(ASSIGNMENT):
For the entries below, report the number of lines where the string "carrier" appears, and only that number.

(Recorded data)
Content starts

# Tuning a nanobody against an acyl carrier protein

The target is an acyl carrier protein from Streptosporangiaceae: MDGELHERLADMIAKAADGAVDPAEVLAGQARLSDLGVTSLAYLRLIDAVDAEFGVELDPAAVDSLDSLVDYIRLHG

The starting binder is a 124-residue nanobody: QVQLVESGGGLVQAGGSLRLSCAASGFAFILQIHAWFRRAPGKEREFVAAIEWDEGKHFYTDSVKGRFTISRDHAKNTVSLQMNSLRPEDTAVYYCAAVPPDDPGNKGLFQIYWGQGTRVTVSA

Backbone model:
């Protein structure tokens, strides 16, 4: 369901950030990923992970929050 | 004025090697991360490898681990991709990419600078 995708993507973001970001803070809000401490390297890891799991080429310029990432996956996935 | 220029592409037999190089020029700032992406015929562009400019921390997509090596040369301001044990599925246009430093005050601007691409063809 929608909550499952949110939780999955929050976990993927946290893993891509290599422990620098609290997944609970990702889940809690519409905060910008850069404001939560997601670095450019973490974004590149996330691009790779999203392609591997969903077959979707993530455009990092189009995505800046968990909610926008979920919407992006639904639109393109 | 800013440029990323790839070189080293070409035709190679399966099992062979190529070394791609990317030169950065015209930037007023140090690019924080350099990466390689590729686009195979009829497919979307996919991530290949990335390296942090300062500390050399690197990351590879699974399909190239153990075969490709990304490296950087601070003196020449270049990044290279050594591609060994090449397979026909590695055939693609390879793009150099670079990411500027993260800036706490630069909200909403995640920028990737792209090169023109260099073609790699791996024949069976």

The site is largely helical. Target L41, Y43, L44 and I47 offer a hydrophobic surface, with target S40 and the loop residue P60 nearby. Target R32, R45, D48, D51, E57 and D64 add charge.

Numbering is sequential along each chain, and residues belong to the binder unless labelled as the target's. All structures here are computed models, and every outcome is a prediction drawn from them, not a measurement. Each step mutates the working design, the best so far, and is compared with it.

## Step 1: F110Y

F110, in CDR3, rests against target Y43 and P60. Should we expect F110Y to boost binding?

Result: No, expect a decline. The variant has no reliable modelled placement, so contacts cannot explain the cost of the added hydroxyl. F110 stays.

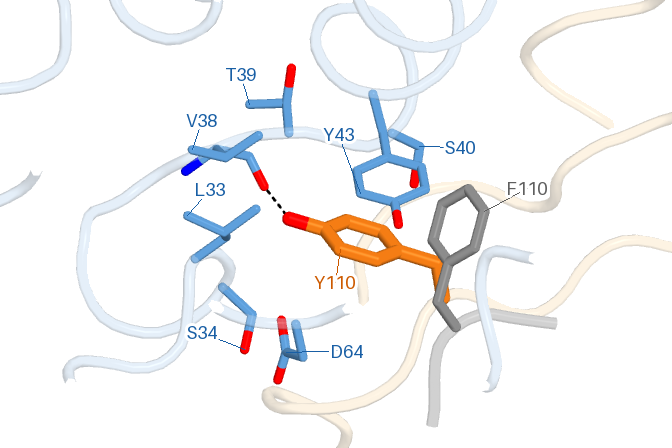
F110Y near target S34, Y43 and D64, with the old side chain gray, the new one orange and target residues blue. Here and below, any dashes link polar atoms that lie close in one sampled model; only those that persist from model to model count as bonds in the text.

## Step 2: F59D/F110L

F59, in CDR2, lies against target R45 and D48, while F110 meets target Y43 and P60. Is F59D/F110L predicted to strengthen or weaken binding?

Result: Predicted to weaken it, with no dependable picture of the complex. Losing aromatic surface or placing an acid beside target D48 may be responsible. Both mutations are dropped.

Content ends

(PROBLEM SOLUTION):
2